The purpose of the transparency register is to prevent money laundering and terrorist financing.
- Who has to make entries in the transparency register?
Registration of beneficial owners
Who has to make entries in the transparency register?
In the transparency register, the beneficial owners of companies and associations specified in more detail in the Money Laundering Act (so-called legal entities subject to transparency) are to be recorded. For this purpose, in accordance with Sections 20 and 21 of the GwG, the information listed in Section 19 (1) of the GwG on the beneficial owners of these legal entities subject to transparency must be obtained, stored, kept up to date, and immediately communicated to the registry office for entry in the transparency register.

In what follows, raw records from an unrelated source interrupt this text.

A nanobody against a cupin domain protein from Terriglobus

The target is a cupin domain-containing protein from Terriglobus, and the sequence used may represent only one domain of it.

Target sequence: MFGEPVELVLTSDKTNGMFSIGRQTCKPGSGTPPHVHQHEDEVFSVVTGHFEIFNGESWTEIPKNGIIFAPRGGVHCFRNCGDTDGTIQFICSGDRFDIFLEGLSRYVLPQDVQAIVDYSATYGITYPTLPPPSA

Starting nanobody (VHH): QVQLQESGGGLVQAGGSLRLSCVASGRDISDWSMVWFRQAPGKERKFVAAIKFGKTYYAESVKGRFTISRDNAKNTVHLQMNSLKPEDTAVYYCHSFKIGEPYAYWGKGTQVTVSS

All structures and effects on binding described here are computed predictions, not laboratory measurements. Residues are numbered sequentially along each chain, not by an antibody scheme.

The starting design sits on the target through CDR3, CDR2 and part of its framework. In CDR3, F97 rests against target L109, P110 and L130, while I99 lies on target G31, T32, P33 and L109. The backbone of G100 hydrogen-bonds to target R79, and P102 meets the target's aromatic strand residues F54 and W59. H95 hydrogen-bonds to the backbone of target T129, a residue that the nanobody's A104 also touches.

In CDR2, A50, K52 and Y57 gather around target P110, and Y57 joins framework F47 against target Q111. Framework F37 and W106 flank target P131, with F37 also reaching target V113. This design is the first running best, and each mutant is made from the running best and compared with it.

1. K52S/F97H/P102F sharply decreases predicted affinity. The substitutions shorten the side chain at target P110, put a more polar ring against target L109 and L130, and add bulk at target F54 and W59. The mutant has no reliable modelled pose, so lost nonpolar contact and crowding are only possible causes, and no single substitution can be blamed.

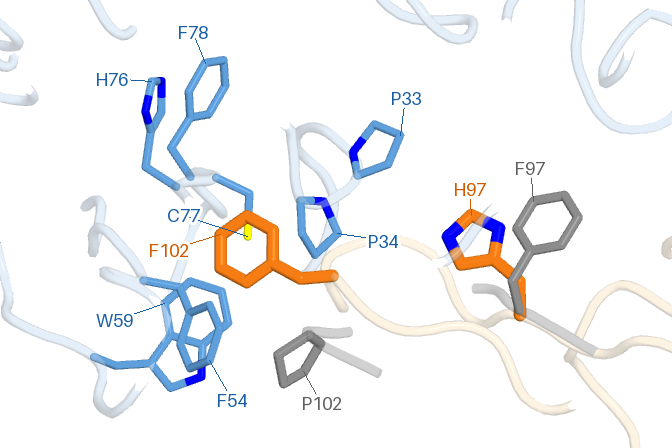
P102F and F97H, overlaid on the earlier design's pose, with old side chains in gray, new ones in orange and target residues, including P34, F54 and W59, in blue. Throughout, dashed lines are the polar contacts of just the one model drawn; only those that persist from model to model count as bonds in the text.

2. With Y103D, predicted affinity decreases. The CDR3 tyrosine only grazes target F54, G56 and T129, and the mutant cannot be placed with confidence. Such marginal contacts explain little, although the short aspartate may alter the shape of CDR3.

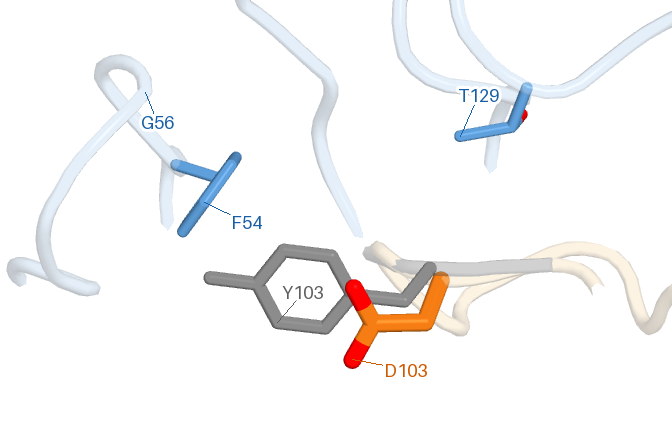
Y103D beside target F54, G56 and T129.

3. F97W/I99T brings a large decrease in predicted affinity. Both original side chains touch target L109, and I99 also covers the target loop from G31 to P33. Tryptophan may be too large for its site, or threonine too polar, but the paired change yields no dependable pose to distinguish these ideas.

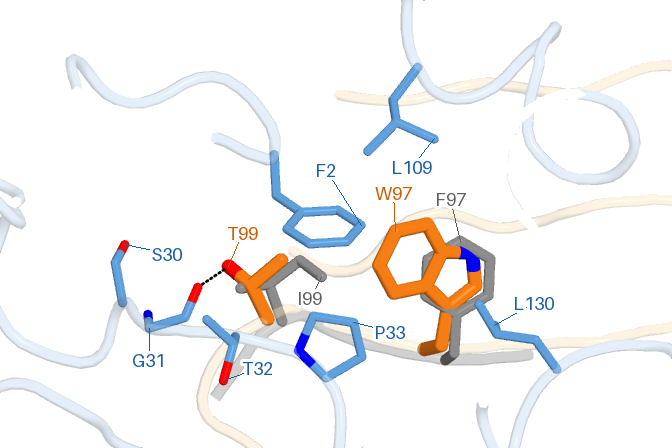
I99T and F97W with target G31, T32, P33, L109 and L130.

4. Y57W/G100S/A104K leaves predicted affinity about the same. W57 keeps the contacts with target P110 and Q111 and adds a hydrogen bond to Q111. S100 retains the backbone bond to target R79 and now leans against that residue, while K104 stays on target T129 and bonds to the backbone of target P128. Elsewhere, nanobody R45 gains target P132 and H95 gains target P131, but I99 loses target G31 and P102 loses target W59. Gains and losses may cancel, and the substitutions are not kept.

Legal entities subject to transparency in accordance with Section 20 of the GwG are:
- Legal persons under private law (e.g. GmbH, AG) and registered partnerships (e.g. KG, GmbH & Co. KG).
Legal entities subject to transparency in accordance with Section 21 of the GwG are:
- Foundations with no legal capacity if the purpose of the foundation is self-serving from the point of view of the founder
Legal arrangements that correspond to such foundations in terms of their structure and function.

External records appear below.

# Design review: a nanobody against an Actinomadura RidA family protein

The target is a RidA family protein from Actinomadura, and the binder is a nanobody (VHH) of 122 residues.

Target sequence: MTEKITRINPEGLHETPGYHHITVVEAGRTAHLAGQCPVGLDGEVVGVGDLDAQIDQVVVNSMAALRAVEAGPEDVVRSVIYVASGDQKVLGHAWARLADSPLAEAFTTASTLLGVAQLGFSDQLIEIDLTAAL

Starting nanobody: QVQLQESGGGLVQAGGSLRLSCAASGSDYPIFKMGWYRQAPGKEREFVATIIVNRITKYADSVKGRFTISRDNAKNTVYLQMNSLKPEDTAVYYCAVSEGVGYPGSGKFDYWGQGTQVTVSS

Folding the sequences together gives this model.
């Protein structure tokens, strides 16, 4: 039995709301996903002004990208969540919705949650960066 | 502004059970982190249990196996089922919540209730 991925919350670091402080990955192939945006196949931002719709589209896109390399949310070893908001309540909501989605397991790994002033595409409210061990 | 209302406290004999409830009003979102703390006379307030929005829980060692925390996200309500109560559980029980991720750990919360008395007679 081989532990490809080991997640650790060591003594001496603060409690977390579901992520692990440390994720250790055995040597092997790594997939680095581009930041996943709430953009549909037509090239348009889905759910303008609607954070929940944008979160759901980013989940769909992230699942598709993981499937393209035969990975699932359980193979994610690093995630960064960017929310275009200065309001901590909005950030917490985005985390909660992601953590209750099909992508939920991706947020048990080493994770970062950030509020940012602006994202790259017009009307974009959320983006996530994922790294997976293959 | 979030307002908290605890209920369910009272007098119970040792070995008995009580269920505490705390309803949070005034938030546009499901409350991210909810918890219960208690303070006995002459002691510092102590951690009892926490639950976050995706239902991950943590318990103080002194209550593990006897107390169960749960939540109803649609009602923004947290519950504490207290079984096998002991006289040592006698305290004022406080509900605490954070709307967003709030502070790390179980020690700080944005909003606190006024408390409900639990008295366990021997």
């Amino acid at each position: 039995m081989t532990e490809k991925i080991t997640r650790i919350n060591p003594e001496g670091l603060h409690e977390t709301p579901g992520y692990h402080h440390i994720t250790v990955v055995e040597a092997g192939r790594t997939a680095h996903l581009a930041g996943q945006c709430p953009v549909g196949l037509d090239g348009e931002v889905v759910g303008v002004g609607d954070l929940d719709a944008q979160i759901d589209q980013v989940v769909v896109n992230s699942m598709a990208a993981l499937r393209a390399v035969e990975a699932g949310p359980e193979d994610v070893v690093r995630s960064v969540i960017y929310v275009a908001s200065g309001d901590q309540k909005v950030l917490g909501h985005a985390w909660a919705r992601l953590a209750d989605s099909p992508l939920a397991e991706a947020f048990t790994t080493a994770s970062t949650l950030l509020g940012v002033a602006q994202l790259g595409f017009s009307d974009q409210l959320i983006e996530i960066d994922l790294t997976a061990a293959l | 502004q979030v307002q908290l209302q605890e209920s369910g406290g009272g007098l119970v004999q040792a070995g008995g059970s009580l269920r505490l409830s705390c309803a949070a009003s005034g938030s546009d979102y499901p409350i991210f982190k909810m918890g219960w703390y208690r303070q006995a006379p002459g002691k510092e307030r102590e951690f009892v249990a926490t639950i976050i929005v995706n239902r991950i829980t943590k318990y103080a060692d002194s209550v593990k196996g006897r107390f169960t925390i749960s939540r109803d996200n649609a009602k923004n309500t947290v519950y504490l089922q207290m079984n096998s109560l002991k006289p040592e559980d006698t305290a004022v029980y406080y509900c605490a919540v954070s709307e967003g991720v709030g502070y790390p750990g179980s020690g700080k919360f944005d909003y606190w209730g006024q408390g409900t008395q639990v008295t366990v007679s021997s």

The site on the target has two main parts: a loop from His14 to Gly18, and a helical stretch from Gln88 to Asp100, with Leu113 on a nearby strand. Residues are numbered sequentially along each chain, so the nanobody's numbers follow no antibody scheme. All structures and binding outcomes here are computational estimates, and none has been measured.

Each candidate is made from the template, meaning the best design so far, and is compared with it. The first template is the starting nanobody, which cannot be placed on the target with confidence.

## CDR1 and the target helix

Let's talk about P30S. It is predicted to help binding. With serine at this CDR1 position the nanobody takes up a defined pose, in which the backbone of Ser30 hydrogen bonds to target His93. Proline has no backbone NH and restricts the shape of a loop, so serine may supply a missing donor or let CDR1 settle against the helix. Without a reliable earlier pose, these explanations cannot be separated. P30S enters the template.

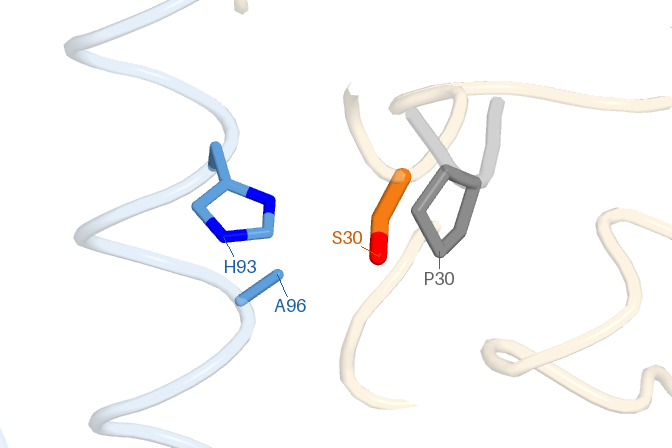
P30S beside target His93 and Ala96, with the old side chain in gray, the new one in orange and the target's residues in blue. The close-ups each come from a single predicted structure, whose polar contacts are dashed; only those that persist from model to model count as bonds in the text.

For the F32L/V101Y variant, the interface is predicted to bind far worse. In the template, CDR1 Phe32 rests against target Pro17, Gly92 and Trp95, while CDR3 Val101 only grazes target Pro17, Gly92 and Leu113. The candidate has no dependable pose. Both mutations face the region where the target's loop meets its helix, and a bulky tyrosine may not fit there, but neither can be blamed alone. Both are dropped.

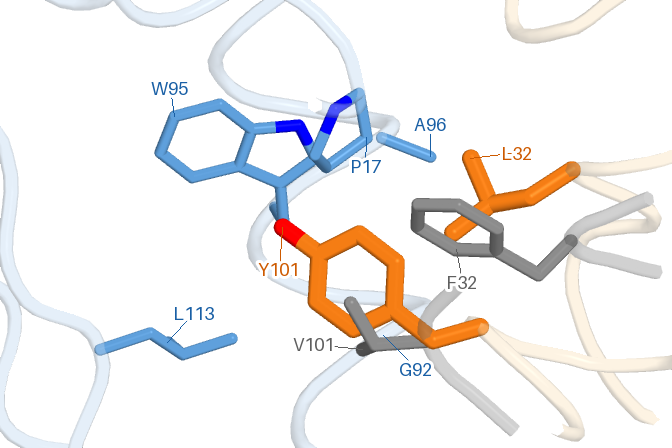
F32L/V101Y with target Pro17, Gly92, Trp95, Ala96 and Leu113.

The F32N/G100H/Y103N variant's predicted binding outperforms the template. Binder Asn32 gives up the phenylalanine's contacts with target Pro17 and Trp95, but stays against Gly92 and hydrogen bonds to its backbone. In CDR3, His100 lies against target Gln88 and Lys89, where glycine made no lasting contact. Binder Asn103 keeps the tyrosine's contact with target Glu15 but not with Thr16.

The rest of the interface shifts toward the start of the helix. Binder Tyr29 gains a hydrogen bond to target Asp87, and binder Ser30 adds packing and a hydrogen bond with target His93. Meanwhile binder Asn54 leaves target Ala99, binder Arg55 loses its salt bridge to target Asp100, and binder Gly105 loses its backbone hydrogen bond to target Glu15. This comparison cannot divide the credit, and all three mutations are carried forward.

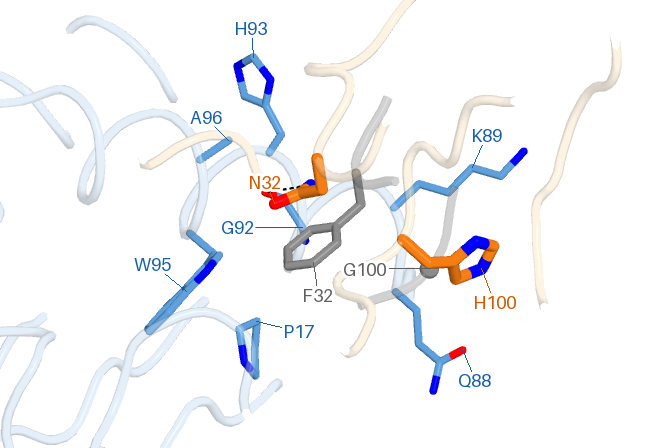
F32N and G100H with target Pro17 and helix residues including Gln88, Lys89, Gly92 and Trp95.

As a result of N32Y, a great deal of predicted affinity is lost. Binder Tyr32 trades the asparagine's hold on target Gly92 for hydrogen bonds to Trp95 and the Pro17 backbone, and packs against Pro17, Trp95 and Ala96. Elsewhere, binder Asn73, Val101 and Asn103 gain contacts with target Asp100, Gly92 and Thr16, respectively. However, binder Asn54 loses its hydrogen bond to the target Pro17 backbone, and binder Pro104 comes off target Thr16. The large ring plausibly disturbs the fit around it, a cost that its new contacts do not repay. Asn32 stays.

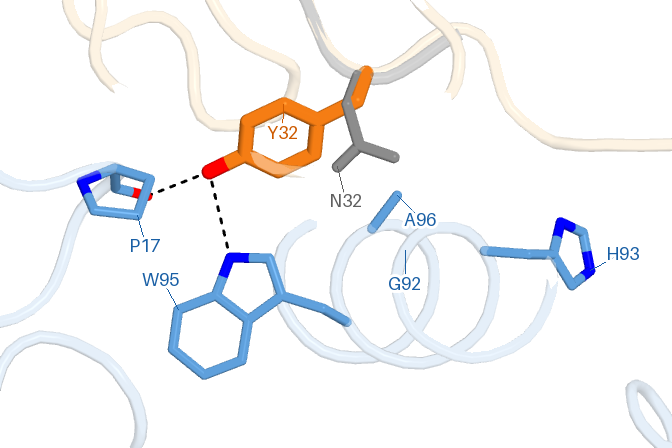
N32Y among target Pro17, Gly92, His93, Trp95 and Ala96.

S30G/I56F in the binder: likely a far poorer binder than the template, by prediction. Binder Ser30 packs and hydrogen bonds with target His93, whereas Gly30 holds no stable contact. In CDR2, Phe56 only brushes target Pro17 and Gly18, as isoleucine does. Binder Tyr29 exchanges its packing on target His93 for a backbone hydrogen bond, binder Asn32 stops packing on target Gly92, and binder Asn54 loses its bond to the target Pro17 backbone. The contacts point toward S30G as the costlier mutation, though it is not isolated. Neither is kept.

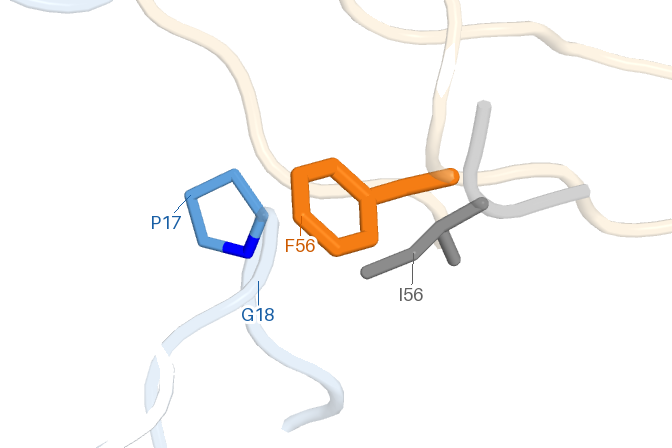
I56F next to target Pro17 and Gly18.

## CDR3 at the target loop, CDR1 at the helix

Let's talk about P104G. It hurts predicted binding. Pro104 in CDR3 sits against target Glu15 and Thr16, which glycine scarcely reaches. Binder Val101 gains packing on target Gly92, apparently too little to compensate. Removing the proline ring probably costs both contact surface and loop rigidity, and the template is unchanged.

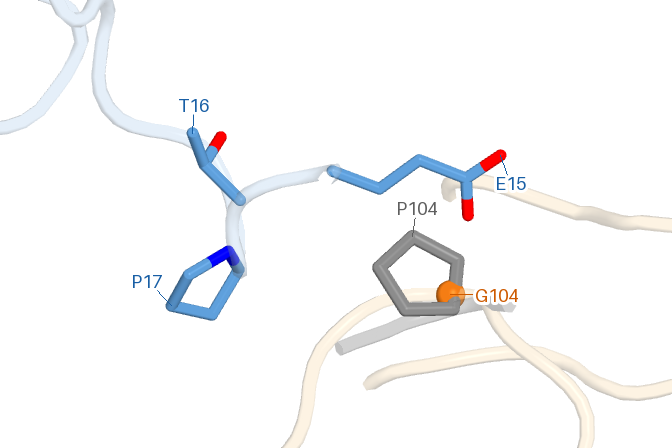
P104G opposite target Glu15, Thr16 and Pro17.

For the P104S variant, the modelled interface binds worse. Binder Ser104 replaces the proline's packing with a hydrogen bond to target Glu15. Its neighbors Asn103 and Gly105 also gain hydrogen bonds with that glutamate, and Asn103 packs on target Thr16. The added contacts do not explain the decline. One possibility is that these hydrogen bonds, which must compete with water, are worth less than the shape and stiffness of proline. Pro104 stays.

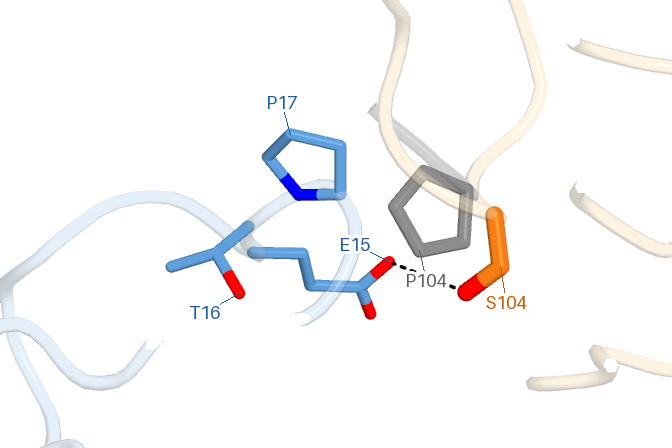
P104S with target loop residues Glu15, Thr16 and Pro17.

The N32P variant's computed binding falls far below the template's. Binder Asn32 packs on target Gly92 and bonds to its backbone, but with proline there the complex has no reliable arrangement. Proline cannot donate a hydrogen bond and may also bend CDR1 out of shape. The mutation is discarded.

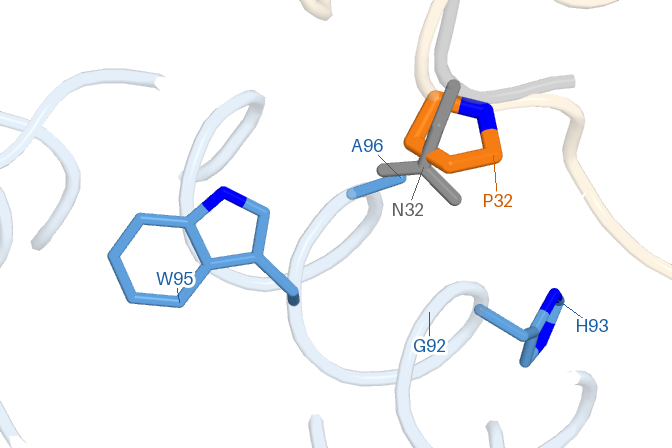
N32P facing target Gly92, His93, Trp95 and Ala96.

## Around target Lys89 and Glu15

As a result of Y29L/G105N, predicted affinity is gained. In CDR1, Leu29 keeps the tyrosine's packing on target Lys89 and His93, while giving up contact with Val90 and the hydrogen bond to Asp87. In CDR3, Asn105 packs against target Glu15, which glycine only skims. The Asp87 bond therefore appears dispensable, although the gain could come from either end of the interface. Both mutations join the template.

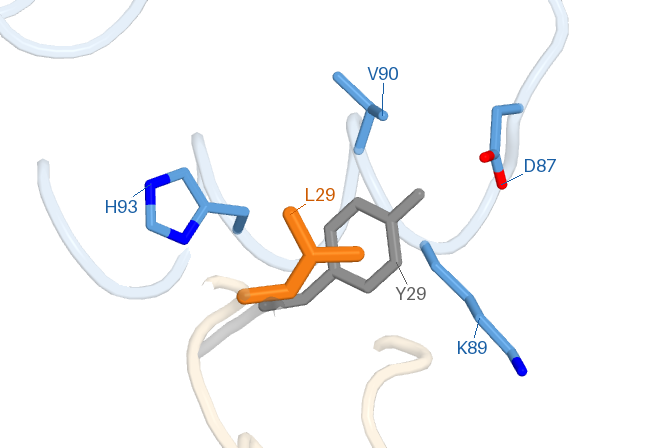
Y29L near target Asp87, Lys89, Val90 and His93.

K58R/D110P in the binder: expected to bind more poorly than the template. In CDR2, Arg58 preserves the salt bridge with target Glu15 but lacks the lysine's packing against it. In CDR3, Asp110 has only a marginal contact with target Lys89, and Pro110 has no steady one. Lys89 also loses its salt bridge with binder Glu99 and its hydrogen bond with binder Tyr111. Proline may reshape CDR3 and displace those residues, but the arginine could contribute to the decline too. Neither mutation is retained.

According to Section 20 of the GwG, the legal entities themselves subject to transparency are subject to notification. In the case of legal arrangements according to Section 21 of the GwG, the trustees and trustees are required to notify.
What does the elimination of the notification fiction and the conversion of the transparency register to a full register for legal entities subject to transparency mean?
So far, a notification to the transparency register according to §§ 20, 21 GwG was only necessary if the information on the beneficial owner was not derived from existing electronically retrievable entries in other registers, such as the commercial or association register. With the elimination of the so-called notification fiction, the German transparency register is now a full register. For legal entities that are subject to transparency and which were previously able to invoke the notification fiction of Section 20 (2) of the GwG, this means that it is now necessary to register the beneficial owners, which was previously unnecessary.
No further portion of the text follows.